## Entries supplied
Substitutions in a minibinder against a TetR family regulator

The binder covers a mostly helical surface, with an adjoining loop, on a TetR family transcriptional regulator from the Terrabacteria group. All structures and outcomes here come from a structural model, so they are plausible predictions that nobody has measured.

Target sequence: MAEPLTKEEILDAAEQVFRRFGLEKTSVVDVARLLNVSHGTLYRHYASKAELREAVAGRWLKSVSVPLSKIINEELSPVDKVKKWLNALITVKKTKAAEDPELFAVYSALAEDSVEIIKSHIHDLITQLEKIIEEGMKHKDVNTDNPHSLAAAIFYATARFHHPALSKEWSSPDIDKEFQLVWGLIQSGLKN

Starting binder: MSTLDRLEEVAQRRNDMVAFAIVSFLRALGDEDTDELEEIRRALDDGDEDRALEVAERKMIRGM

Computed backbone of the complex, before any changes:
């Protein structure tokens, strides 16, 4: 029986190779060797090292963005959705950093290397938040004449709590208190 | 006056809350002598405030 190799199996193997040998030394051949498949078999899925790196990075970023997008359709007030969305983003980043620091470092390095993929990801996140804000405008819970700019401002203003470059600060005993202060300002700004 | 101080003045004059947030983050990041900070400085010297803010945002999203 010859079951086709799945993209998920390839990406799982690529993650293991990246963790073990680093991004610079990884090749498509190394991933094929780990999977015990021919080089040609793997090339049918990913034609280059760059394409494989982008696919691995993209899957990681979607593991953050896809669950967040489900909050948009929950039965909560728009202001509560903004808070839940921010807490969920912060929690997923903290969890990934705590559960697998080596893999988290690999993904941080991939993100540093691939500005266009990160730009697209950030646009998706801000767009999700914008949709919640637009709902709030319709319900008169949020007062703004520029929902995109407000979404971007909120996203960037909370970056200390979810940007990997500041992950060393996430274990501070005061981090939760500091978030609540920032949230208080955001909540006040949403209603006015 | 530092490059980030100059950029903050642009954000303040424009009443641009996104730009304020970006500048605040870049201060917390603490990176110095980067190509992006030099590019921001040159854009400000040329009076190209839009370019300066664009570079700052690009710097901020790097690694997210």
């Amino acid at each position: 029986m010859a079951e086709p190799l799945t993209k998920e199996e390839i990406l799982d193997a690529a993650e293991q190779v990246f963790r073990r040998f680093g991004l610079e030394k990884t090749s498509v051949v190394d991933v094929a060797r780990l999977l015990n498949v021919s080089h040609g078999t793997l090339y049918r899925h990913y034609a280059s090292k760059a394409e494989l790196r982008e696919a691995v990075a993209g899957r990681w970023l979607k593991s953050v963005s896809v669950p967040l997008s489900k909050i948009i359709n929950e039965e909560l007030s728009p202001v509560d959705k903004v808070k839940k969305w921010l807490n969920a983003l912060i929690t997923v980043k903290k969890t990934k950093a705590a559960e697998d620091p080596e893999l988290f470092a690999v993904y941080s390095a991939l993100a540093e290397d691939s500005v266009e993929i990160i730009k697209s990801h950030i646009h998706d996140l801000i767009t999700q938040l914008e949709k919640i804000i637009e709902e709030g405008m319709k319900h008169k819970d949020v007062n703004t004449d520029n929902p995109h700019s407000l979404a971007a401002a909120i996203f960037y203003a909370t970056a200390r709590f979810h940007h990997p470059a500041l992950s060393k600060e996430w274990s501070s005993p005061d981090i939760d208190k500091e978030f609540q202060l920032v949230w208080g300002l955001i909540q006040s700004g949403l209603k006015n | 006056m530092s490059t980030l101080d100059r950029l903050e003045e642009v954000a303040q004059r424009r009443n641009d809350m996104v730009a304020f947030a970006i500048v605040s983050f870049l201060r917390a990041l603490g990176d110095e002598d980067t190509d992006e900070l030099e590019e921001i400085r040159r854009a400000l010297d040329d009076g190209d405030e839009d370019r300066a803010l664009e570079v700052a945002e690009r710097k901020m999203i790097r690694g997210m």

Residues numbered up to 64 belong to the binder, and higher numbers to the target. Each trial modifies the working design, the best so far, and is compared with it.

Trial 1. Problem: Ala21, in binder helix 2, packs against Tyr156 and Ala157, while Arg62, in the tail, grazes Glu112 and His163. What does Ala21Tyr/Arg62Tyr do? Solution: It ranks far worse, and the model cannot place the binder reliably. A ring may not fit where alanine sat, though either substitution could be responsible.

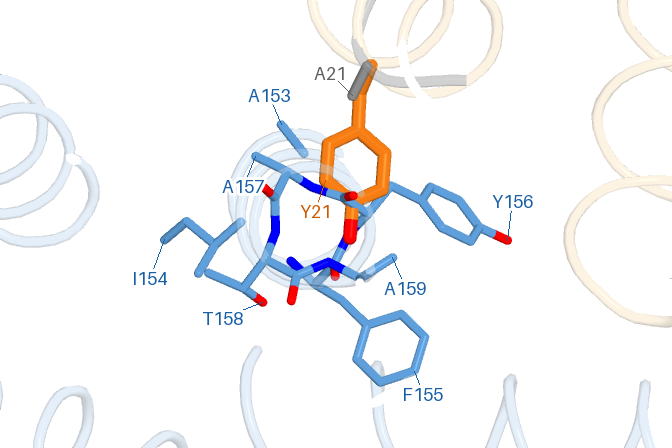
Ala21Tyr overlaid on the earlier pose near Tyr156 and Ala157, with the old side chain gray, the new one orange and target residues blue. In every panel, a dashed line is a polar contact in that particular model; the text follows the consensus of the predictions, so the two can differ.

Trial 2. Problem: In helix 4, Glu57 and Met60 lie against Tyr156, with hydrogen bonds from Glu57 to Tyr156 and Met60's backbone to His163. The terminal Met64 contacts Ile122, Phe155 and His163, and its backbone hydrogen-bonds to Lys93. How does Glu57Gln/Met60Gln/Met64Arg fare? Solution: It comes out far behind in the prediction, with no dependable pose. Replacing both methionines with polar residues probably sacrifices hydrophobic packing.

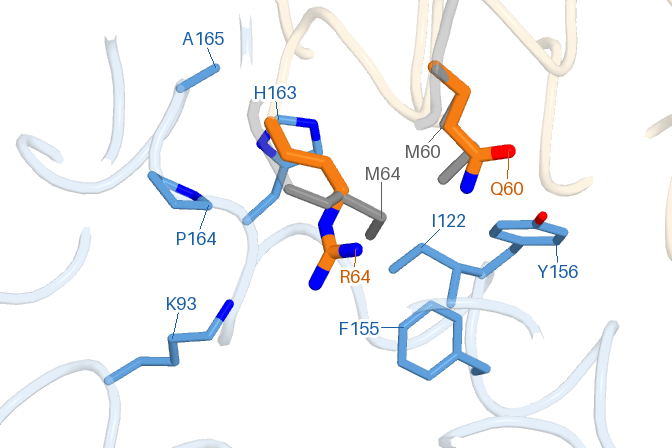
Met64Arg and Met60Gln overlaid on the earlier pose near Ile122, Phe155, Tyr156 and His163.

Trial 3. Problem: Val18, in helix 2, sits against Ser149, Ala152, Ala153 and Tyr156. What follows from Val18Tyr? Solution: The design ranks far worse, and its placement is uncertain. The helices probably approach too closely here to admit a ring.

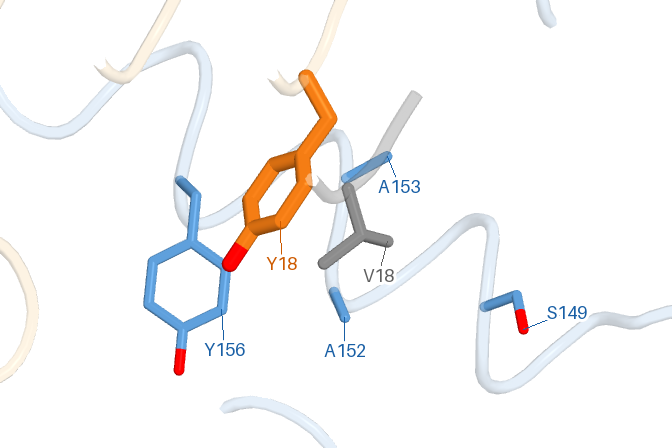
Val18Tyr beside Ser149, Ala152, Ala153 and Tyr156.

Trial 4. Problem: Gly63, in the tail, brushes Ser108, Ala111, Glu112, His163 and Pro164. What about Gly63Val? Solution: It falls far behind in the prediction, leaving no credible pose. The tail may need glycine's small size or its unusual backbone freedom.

## What is required
Pictures are not part of the copy; reproduce everything else in the records exactly.

## Solution to the problem
Substitutions in a minibinder against a TetR family regulator

The binder covers a mostly helical surface, with an adjoining loop, on a TetR family transcriptional regulator from the Terrabacteria group. All structures and outcomes here come from a structural model, so they are plausible predictions that nobody has measured.

Target sequence: MAEPLTKEEILDAAEQVFRRFGLEKTSVVDVARLLNVSHGTLYRHYASKAELREAVAGRWLKSVSVPLSKIINEELSPVDKVKKWLNALITVKKTKAAEDPELFAVYSALAEDSVEIIKSHIHDLITQLEKIIEEGMKHKDVNTDNPHSLAAAIFYATARFHHPALSKEWSSPDIDKEFQLVWGLIQSGLKN

Starting binder: MSTLDRLEEVAQRRNDMVAFAIVSFLRALGDEDTDELEEIRRALDDGDEDRALEVAERKMIRGM

Computed backbone of the complex, before any changes:
């Protein structure tokens, strides 16, 4: 029986190779060797090292963005959705950093290397938040004449709590208190 | 006056809350002598405030 190799199996193997040998030394051949498949078999899925790196990075970023997008359709007030969305983003980043620091470092390095993929990801996140804000405008819970700019401002203003470059600060005993202060300002700004 | 101080003045004059947030983050990041900070400085010297803010945002999203 010859079951086709799945993209998920390839990406799982690529993650293991990246963790073990680093991004610079990884090749498509190394991933094929780990999977015990021919080089040609793997090339049918990913034609280059760059394409494989982008696919691995993209899957990681979607593991953050896809669950967040489900909050948009929950039965909560728009202001509560903004808070839940921010807490969920912060929690997923903290969890990934705590559960697998080596893999988290690999993904941080991939993100540093691939500005266009990160730009697209950030646009998706801000767009999700914008949709919640637009709902709030319709319900008169949020007062703004520029929902995109407000979404971007909120996203960037909370970056200390979810940007990997500041992950060393996430274990501070005061981090939760500091978030609540920032949230208080955001909540006040949403209603006015 | 530092490059980030100059950029903050642009954000303040424009009443641009996104730009304020970006500048605040870049201060917390603490990176110095980067190509992006030099590019921001040159854009400000040329009076190209839009370019300066664009570079700052690009710097901020790097690694997210």
């Amino acid at each position: 029986m010859a079951e086709p190799l799945t993209k998920e199996e390839i990406l799982d193997a690529a993650e293991q190779v990246f963790r073990r040998f680093g991004l610079e030394k990884t090749s498509v051949v190394d991933v094929a060797r780990l999977l015990n498949v021919s080089h040609g078999t793997l090339y049918r899925h990913y034609a280059s090292k760059a394409e494989l790196r982008e696919a691995v990075a993209g899957r990681w970023l979607k593991s953050v963005s896809v669950p967040l997008s489900k909050i948009i359709n929950e039965e909560l007030s728009p202001v509560d959705k903004v808070k839940k969305w921010l807490n969920a983003l912060i929690t997923v980043k903290k969890t990934k950093a705590a559960e697998d620091p080596e893999l988290f470092a690999v993904y941080s390095a991939l993100a540093e290397d691939s500005v266009e993929i990160i730009k697209s990801h950030i646009h998706d996140l801000i767009t999700q938040l914008e949709k919640i804000i637009e709902e709030g405008m319709k319900h008169k819970d949020v007062n703004t004449d520029n929902p995109h700019s407000l979404a971007a401002a909120i996203f960037y203003a909370t970056a200390r709590f979810h940007h990997p470059a500041l992950s060393k600060e996430w274990s501070s005993p005061d981090i939760d208190k500091e978030f609540q202060l920032v949230w208080g300002l955001i909540q006040s700004g949403l209603k006015n | 006056m530092s490059t980030l101080d100059r950029l903050e003045e642009v954000a303040q004059r424009r009443n641009d809350m996104v730009a304020f947030a970006i500048v605040s983050f870049l201060r917390a990041l603490g990176d110095e002598d980067t190509d992006e900070l030099e590019e921001i400085r040159r854009a400000l010297d040329d009076g190209d405030e839009d370019r300066a803010l664009e570079v700052a945002e690009r710097k901020m999203i790097r690694g997210m």

Residues numbered up to 64 belong to the binder, and higher numbers to the target. Each trial modifies the working design, the best so far, and is compared with it.

Trial 1. Problem: Ala21, in binder helix 2, packs against Tyr156 and Ala157, while Arg62, in the tail, grazes Glu112 and His163. What does Ala21Tyr/Arg62Tyr do? Solution: It ranks far worse, and the model cannot place the binder reliably. A ring may not fit where alanine sat, though either substitution could be responsible.

Ala21Tyr overlaid on the earlier pose near Tyr156 and Ala157, with the old side chain gray, the new one orange and target residues blue. In every panel, a dashed line is a polar contact in that particular model; the text follows the consensus of the predictions, so the two can differ.

Trial 2. Problem: In helix 4, Glu57 and Met60 lie against Tyr156, with hydrogen bonds from Glu57 to Tyr156 and Met60's backbone to His163. The terminal Met64 contacts Ile122, Phe155 and His163, and its backbone hydrogen-bonds to Lys93. How does Glu57Gln/Met60Gln/Met64Arg fare? Solution: It comes out far behind in the prediction, with no dependable pose. Replacing both methionines with polar residues probably sacrifices hydrophobic packing.

Met64Arg and Met60Gln overlaid on the earlier pose near Ile122, Phe155, Tyr156 and His163.

Trial 3. Problem: Val18, in helix 2, sits against Ser149, Ala152, Ala153 and Tyr156. What follows from Val18Tyr? Solution: The design ranks far worse, and its placement is uncertain. The helices probably approach too closely here to admit a ring.

Val18Tyr beside Ser149, Ala152, Ala153 and Tyr156.

Trial 4. Problem: Gly63, in the tail, brushes Ser108, Ala111, Glu112, His163 and Pro164. What about Gly63Val? Solution: It falls far behind in the prediction, leaving no credible pose. The tail may need glycine's small size or its unusual backbone freedom.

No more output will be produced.